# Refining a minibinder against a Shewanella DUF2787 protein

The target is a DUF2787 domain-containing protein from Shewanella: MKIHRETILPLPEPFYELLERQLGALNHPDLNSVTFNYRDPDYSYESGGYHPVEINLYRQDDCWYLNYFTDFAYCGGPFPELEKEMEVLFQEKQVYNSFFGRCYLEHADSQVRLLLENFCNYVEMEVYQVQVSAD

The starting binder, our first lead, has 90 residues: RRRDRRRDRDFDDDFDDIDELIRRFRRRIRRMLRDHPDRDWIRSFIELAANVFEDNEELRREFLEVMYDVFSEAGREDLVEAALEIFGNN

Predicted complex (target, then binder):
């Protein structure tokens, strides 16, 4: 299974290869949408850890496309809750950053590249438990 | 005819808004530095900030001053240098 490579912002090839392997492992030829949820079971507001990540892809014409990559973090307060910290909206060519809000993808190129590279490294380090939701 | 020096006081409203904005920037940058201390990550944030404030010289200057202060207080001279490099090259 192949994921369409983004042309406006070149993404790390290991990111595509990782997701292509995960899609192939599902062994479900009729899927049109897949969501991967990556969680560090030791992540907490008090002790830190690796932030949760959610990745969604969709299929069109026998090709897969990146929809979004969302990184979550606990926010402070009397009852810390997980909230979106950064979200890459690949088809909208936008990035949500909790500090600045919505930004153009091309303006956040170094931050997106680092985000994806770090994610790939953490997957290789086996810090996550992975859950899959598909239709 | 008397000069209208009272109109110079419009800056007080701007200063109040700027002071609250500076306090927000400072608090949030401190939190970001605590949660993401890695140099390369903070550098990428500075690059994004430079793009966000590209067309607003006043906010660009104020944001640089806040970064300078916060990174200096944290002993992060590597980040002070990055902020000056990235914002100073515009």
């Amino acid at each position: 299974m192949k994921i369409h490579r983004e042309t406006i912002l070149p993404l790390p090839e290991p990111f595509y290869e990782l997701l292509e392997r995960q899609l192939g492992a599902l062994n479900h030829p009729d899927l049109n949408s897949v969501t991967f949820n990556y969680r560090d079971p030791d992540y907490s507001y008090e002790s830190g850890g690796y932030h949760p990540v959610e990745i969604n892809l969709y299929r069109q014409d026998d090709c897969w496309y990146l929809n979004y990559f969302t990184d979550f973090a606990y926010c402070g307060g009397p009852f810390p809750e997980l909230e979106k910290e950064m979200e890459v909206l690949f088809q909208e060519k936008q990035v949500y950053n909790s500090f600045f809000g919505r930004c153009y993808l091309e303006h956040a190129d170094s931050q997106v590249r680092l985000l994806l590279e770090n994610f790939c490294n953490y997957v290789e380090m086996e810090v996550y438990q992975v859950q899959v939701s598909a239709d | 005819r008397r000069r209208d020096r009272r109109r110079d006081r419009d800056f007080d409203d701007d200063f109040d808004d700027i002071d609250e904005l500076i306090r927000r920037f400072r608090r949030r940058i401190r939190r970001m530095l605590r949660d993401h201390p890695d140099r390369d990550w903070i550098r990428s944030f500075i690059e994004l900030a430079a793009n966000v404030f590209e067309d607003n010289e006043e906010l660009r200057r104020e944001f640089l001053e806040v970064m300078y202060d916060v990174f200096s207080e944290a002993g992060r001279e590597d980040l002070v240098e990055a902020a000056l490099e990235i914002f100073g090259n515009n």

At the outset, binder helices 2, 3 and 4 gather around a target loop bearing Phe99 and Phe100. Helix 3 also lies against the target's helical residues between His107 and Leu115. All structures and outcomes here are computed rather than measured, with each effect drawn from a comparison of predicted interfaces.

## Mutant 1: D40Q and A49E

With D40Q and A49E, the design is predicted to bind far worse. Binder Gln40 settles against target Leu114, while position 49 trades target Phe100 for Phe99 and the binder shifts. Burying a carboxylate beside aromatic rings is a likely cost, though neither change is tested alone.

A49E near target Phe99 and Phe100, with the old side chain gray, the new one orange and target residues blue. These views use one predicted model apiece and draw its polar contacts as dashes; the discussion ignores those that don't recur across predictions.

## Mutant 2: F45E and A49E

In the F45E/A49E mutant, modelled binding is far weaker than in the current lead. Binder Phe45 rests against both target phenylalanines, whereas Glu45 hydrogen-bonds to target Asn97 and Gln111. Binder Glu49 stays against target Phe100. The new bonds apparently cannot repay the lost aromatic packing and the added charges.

════

From the entries, copy every line in which the word "residues" occurs.

The starting binder, our first lead, has 90 residues: RRRDRRRDRDFDDDFDDIDELIRRFRRRIRRMLRDHPDRDWIRSFIELAANVFEDNEELRREFLEVMYDVFSEAGREDLVEAALEIFGNN
At the outset, binder helices 2, 3 and 4 gather around a target loop bearing Phe99 and Phe100. Helix 3 also lies against the target's helical residues between His107 and Leu115. All structures and outcomes here are computed rather than measured, with each effect drawn from a comparison of predicted interfaces.
A49E near target Phe99 and Phe100, with the old side chain gray, the new one orange and target residues blue. These views use one predicted model apiece and draw its polar contacts as dashes; the discussion ignores those that don't recur across predictions.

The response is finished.